Task to carry out. Search the entries below for "acquires" and copy each matching line.

━━ Recorded data ━━

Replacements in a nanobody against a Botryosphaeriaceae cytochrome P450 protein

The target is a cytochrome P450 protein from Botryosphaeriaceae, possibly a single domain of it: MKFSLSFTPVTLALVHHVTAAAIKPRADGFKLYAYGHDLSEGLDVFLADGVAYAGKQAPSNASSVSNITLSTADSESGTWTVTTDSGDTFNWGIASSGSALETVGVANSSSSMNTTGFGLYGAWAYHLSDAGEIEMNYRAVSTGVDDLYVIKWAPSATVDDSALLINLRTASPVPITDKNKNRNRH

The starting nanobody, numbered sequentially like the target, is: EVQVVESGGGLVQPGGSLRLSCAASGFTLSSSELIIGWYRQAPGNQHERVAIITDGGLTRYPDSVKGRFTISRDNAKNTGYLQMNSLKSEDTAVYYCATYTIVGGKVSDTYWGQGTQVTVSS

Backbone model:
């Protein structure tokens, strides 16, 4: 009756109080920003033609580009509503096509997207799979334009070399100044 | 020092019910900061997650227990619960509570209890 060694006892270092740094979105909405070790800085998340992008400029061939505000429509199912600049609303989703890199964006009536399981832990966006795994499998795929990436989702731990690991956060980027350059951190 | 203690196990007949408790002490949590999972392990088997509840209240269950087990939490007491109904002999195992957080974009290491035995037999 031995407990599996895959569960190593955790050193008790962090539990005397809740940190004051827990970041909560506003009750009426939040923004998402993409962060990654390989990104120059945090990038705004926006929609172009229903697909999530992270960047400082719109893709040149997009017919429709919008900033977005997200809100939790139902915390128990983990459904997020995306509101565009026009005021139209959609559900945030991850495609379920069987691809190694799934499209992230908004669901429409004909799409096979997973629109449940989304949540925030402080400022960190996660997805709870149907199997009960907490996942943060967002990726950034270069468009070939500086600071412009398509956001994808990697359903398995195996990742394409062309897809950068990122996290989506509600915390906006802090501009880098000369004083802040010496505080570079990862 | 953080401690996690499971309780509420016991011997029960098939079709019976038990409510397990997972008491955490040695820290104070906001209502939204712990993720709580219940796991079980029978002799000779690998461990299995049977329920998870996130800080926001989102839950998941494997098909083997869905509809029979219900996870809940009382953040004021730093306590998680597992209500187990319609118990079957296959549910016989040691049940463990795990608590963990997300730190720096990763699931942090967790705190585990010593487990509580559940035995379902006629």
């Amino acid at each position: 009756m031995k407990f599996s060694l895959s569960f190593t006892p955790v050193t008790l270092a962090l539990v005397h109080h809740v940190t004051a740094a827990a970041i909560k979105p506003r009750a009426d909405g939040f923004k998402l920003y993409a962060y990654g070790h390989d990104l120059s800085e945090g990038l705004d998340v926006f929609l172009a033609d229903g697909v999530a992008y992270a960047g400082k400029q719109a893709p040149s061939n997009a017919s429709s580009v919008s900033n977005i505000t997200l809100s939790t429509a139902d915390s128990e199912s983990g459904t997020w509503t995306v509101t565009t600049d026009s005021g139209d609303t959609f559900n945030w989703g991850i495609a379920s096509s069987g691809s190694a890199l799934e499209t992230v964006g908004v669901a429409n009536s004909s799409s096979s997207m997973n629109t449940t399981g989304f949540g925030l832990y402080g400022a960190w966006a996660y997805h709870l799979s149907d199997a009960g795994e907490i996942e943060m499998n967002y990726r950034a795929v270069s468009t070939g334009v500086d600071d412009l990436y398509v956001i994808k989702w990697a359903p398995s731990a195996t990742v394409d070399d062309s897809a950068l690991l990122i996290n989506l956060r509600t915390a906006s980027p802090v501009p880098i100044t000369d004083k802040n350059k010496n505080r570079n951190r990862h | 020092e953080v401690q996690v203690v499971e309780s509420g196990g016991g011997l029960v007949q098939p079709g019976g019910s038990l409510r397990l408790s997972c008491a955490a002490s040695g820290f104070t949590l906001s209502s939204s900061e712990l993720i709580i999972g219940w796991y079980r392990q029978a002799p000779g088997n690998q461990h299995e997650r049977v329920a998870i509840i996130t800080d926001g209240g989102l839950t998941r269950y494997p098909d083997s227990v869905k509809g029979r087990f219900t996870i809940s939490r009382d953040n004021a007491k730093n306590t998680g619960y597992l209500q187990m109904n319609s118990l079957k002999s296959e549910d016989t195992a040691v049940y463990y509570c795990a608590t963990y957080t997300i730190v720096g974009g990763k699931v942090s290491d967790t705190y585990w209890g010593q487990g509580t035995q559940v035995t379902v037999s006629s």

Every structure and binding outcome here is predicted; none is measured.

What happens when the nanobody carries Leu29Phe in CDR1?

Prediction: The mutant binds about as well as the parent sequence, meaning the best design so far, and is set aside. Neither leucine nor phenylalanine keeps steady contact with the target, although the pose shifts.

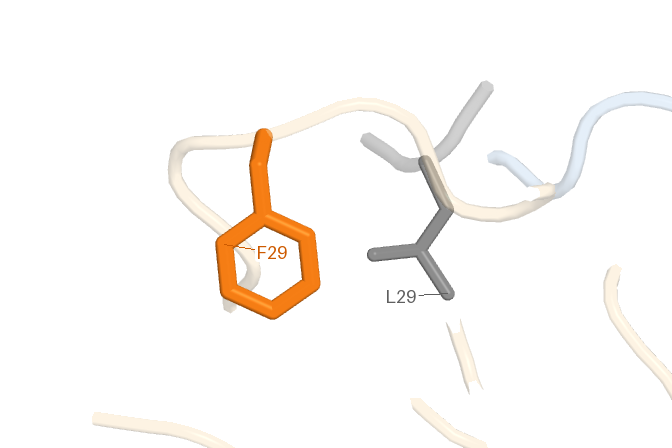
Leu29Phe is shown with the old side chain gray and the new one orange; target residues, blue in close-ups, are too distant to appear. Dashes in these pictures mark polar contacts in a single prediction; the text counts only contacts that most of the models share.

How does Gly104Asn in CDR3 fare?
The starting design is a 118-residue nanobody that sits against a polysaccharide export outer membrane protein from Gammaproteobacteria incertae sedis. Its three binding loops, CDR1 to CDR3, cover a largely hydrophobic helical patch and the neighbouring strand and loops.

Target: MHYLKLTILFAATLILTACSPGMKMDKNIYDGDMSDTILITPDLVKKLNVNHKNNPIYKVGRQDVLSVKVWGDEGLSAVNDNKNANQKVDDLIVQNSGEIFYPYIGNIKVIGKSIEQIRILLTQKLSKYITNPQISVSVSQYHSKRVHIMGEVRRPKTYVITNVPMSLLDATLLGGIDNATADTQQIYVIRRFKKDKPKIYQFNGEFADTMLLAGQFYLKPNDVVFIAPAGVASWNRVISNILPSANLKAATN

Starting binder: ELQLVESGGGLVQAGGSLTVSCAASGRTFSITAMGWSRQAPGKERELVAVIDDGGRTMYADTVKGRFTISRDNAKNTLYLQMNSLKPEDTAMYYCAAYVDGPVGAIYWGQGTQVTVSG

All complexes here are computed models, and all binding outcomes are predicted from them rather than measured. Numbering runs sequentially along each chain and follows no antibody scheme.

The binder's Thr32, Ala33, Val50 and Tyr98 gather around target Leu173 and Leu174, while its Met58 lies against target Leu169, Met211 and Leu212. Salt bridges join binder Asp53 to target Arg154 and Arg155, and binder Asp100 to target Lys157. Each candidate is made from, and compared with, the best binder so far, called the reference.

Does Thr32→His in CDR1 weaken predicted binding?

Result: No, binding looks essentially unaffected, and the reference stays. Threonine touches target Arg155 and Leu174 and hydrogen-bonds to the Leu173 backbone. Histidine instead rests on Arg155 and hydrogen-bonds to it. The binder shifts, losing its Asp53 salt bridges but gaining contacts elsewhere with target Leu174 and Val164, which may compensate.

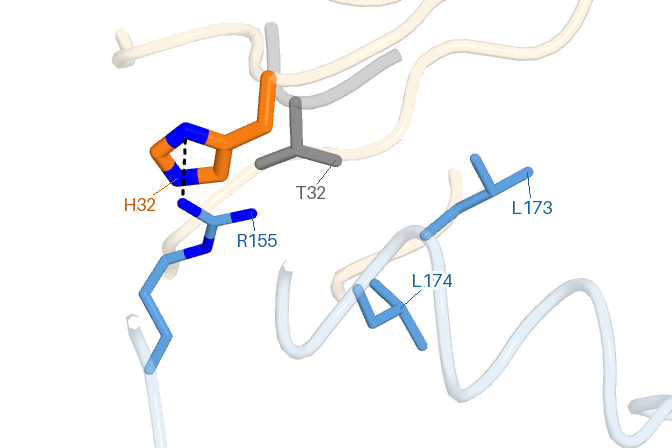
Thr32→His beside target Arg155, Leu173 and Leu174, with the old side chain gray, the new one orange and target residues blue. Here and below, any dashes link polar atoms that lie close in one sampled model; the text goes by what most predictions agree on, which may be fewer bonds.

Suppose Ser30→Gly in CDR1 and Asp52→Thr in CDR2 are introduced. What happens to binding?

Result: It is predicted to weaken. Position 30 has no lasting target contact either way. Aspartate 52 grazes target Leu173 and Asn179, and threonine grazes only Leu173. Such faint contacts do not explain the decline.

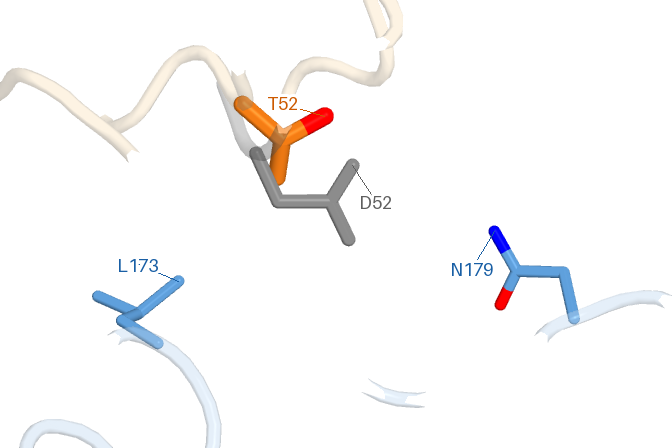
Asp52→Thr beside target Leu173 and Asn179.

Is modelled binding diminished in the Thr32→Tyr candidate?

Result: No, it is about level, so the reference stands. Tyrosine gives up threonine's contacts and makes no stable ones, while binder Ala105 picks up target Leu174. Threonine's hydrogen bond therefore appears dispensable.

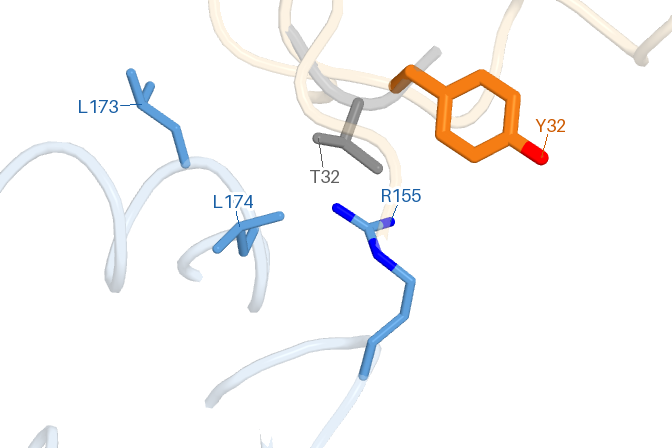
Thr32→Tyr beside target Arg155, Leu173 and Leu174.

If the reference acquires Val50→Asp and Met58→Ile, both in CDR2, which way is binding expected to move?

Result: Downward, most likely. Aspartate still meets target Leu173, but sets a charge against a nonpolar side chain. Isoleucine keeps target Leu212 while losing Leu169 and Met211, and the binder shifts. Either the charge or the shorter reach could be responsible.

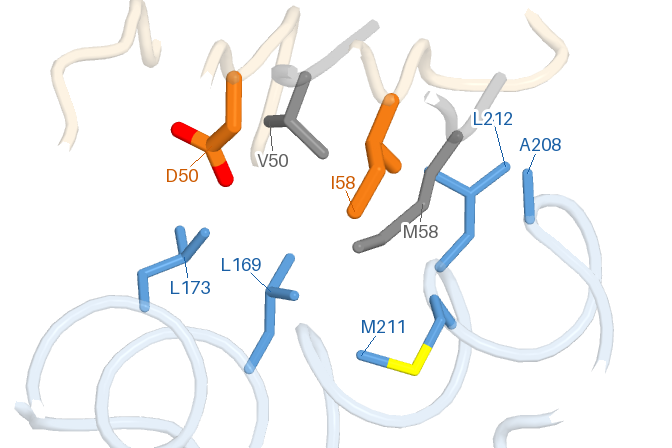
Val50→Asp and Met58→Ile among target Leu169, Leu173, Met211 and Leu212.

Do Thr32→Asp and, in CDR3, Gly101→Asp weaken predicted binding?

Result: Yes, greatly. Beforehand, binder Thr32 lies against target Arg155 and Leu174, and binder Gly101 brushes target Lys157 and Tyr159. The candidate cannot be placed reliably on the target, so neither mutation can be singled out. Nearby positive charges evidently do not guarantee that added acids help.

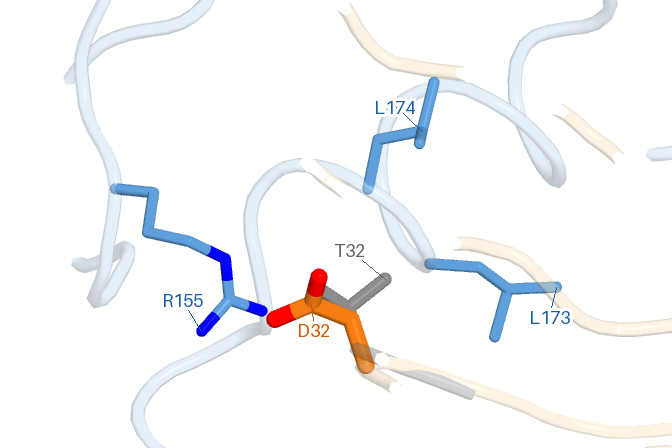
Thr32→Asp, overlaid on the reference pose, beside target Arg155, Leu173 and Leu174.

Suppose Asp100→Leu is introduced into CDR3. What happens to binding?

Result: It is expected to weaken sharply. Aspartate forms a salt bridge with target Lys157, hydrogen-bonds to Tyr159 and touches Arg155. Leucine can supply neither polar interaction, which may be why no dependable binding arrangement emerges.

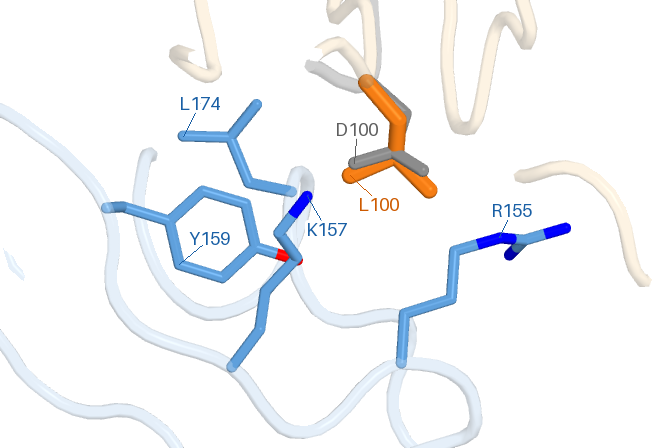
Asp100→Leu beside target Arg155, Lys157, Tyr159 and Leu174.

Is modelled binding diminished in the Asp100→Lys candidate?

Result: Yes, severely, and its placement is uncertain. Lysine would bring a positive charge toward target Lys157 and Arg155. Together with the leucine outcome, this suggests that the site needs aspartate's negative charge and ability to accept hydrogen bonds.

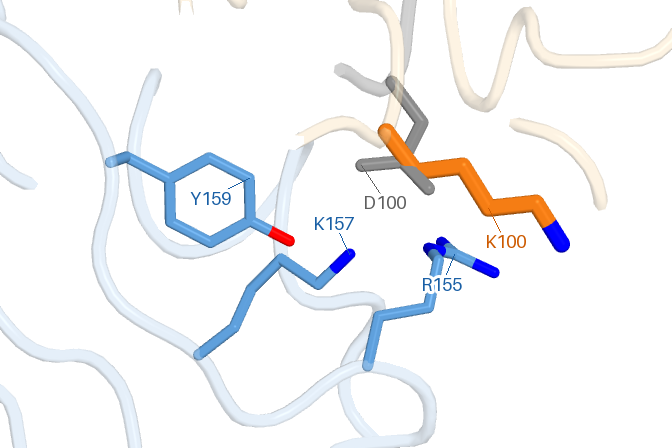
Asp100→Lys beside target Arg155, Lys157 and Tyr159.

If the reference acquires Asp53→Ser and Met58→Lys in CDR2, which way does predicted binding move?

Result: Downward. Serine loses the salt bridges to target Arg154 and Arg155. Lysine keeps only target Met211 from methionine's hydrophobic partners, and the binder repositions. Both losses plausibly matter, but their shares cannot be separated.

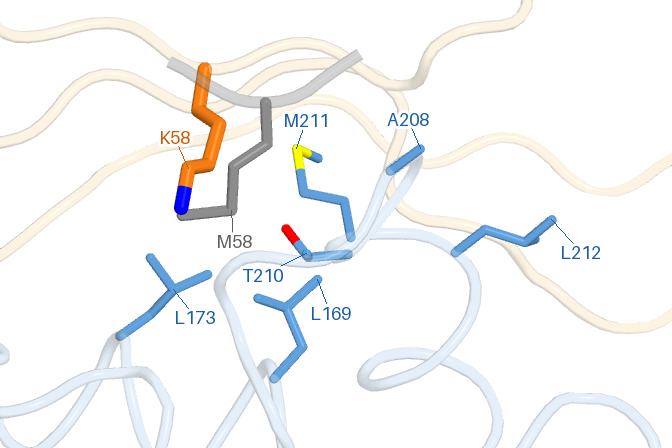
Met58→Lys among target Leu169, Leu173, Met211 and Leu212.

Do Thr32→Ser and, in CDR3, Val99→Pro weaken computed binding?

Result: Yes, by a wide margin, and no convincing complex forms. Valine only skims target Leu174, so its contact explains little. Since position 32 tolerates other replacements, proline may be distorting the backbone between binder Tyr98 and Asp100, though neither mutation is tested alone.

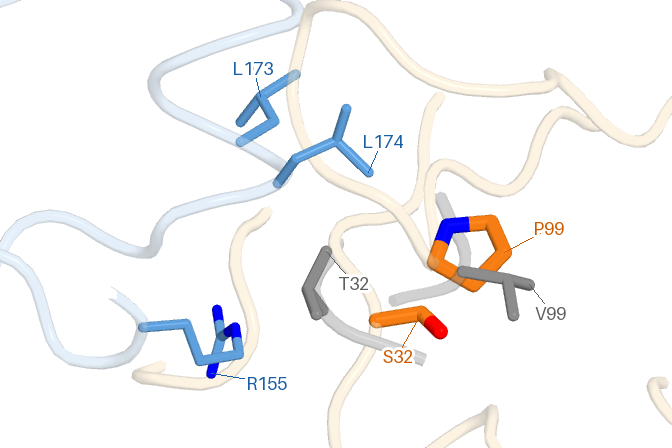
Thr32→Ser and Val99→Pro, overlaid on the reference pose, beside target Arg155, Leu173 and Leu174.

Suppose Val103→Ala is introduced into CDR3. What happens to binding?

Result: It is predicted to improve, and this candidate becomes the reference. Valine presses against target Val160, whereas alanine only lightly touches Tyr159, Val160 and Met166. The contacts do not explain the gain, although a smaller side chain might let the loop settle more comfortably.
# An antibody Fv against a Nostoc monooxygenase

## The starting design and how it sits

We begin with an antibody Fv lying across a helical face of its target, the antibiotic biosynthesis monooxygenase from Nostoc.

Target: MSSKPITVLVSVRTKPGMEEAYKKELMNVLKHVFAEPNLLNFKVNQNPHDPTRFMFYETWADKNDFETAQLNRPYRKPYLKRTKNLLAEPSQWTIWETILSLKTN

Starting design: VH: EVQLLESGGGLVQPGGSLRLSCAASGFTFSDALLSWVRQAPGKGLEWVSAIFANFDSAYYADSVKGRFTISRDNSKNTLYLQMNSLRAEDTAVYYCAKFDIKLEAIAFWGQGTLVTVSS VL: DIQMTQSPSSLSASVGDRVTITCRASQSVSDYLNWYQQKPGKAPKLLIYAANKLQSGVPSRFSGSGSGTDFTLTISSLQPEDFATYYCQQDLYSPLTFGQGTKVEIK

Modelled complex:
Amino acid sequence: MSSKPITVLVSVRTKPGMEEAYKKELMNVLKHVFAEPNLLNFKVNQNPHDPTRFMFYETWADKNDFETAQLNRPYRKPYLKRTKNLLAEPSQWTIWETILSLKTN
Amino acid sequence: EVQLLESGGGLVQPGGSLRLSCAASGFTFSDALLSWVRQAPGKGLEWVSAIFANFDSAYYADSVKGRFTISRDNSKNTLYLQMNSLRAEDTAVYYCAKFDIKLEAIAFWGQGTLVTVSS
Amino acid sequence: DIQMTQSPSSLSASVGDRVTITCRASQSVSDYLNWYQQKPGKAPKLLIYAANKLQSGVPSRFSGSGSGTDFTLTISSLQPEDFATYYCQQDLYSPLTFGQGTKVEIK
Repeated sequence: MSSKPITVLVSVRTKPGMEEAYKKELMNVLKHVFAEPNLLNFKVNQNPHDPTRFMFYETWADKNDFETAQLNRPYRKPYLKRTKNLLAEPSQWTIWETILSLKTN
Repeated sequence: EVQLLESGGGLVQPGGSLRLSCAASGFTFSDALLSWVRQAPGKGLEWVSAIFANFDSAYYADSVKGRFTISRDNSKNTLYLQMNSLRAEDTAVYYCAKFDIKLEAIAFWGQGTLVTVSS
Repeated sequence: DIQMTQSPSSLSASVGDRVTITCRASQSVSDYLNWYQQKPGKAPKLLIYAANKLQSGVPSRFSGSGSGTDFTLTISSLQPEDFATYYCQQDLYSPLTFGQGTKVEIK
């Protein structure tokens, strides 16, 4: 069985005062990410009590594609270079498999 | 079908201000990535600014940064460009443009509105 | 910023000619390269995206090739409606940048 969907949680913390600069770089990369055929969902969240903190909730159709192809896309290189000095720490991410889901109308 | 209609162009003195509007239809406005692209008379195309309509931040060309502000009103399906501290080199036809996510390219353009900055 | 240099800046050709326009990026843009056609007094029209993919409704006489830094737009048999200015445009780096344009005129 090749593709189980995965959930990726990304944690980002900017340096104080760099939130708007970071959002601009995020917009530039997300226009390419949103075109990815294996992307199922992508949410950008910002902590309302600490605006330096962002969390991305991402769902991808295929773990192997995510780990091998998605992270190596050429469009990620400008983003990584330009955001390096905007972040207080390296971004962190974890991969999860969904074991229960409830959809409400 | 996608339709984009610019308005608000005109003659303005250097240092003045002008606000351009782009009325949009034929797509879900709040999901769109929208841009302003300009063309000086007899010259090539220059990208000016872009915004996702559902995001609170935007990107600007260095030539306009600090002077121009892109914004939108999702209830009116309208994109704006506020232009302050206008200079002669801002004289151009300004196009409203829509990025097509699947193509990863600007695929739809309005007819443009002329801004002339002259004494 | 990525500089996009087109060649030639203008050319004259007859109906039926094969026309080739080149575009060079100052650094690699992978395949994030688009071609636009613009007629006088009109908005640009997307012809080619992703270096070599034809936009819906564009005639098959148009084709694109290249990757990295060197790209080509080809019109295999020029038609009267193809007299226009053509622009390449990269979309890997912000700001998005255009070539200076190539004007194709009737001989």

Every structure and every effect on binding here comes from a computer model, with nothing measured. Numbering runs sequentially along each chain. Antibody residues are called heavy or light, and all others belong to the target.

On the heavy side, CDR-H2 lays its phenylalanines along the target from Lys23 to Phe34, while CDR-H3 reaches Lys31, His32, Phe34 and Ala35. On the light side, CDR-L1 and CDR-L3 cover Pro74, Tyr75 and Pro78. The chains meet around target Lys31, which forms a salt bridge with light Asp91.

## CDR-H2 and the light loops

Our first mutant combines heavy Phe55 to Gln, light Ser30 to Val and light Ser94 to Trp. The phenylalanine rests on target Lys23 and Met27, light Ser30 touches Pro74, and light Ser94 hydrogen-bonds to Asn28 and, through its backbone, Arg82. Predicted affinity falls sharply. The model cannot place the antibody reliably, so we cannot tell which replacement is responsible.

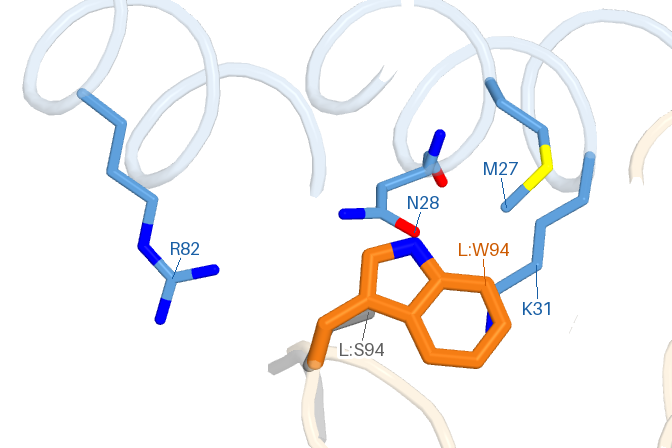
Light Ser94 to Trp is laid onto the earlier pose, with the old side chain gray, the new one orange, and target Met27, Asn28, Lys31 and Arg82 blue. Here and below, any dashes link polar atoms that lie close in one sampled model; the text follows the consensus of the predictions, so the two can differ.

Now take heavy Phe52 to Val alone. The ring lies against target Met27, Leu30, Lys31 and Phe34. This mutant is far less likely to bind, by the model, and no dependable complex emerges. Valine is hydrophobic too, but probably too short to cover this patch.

━━━

Response below.
If the reference acquires Val50→Asp and Met58→Ile, both in CDR2, which way is binding expected to move?
If the reference acquires Asp53→Ser and Met58→Lys in CDR2, which way does predicted binding move?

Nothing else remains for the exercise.